The majority of human TB cases around the world are caused by mycobacteria in the so-called M. tuberculosis complex, or MTBC. That group includes M. tuberculosis itself, along with M. africanum, M. bovis, M. microti, and M. pinnipedii — species that can cause disease in humans and/or other animals.
In addition to their ability to cause TB, the MTBC species share a markedly low genetic diversity, the team pointed out, suggesting fairly recent divergence.
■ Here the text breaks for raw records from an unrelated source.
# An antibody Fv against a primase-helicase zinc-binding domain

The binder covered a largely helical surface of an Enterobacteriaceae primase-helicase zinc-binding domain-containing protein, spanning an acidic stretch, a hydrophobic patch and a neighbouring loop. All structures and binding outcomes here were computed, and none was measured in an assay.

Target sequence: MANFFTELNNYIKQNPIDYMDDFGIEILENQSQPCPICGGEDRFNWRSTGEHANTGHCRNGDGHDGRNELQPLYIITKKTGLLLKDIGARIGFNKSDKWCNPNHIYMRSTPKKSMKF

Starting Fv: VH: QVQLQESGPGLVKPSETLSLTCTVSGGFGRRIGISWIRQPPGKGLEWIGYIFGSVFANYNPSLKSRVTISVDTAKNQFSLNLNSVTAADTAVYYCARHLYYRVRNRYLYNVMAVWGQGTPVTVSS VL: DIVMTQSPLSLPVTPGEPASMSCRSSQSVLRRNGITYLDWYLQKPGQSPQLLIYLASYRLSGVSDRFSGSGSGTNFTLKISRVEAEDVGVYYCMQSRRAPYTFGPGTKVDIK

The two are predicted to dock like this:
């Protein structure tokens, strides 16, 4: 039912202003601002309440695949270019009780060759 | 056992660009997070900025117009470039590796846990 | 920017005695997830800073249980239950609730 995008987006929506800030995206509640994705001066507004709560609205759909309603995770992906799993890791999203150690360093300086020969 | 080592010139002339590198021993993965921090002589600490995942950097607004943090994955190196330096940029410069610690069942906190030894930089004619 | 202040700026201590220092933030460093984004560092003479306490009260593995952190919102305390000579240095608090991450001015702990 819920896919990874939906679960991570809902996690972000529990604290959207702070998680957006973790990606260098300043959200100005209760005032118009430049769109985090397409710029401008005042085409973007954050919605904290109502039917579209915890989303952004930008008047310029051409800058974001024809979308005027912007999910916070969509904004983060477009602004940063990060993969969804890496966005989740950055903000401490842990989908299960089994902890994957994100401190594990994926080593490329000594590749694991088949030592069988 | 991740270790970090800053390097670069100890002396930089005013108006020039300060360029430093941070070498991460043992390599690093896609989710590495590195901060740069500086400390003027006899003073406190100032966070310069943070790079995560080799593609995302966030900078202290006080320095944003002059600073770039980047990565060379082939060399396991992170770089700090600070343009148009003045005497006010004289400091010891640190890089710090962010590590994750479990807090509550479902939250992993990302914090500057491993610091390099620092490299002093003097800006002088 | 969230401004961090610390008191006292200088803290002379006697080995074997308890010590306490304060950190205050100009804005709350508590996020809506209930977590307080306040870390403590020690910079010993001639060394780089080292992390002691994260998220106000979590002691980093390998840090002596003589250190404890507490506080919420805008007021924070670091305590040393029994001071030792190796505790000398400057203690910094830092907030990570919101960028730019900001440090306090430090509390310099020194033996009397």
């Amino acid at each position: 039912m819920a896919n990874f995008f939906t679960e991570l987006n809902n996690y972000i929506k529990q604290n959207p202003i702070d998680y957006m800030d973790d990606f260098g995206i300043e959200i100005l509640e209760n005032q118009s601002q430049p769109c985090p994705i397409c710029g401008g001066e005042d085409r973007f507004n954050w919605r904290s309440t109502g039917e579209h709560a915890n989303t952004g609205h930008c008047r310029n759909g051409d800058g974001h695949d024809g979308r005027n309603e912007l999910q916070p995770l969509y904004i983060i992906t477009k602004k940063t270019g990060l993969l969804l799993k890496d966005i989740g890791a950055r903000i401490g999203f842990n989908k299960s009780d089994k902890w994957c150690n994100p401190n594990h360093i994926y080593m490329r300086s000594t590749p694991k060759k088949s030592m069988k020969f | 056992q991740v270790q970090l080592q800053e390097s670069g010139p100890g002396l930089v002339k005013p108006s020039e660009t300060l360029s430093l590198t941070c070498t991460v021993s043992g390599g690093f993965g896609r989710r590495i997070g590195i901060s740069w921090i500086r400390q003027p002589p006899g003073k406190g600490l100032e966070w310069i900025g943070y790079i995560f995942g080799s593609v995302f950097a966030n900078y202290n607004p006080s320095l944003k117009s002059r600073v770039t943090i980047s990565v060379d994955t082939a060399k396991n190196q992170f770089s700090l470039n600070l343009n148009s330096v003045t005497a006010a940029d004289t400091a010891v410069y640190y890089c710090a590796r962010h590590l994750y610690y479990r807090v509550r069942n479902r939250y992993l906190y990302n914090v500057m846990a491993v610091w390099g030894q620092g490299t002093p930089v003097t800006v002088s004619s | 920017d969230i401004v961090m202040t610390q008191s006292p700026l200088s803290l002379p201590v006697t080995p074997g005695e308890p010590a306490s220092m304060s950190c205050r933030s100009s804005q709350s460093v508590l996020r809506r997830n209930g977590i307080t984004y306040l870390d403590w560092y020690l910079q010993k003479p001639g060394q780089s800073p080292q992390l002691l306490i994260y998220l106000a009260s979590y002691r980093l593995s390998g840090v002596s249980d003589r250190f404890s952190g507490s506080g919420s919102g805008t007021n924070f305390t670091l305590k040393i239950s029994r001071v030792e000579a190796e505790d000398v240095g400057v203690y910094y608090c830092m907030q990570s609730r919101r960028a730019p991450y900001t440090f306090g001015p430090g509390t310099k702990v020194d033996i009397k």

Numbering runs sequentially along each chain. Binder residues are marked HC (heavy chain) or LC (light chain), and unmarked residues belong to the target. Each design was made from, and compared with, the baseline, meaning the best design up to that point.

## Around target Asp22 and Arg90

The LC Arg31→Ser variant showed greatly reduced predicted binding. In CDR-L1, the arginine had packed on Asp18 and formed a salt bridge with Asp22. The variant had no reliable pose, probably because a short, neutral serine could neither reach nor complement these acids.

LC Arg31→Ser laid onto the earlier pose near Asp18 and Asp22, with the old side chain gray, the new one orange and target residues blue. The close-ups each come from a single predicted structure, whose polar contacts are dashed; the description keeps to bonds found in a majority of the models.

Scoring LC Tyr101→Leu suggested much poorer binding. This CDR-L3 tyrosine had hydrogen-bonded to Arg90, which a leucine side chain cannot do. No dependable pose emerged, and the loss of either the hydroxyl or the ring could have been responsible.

Less is known about the genetics of STB strains such as M. canettii, though preliminary analyses indicate that they may sport substantially higher levels of genetic variation.
"Initial genotyping analysis suggested that these isolates possess higher diversity with traces of intra-species horizontal gene transfer," the researchers noted, "and might therefore represent early-branching lineages of tuberculosis-causing mycobacteria."
In an effort to explore that possibility, the team set out to interrogate as many STB strains as they could get their hands on.
Using multilocus sequence type information at a dozen sites in the mycobacterial genome, the researchers first classified the 55 available STB isolates into 13 distinct sequence types.
They then selected representatives from five of the sequence types — STB-A, STB-D, STB-L, STB-J, and STB-K — for whole-genome sequencing by Sanger, Roche 454, and/or Illumina HiSeq sequencing.
In contrast to low genetic diversity that characterizes MTBC strains, the newly sequenced genomes exhibited both extensive genetic variation and high recombination rates, the researchers reported. The STB genomes were also noticeably larger than those of bugs in the MTBC group and harbored somewhat different and diverse bacterial immune system components.
Still, study authors said, the core genome shared by the TB-causing STB strains and M. tuberculosis has remained largely conserved. That conservation encompasses stretches of sequence that encode most of the genes known to be crucial for the growth of a M. tuberculosis reference strain called H37Rv, both in the lab and in a mouse model.
Likewise, the STB and MTBC genomes were organized in a similar manner, the team noted, and showed extensive gene synteny.
Consistent with the high levels of diversity found in STB strains, though, investigators saw that just a fraction of protein-coding genes falling outside of the core STB-MTBC genome were shared between all five of the newly sequenced STB isolates.
Moreover, the STB isolates contained far more genetic variants than have been reported for MTBC pathogens.
Coupled with the propensity for mycobacterial pathogen genomes to shrink over the course of evolution, the researchers explained, both the levels of genetic variability in the STB strains and pseudogene patterns across the mycobacterial strains suggest that the smooth colony-forming lineage branched off earlier than that leading to MTBC strains such as M. tuberculosis.
Some sequence swapping seems to have taken place since that split. But the overall trend the team detected suggests MTBC genomes have diminished in size over the course of evolution, while taking on features that have made them more virulent and persistent than their STB-like precursors — a pattern supported by the team's experiments in mouse models infected with mycobacteria.
"With the larger pan-genome reflecting the ancestral, wider gene pool of tubercle bacilli, their lower virulence and faster growth … STB strains might thus come nearer to the as-yet-unknown missing link between the obligate pathogen M. tuberculosis and environmental mycobacteria," the study's authors concluded.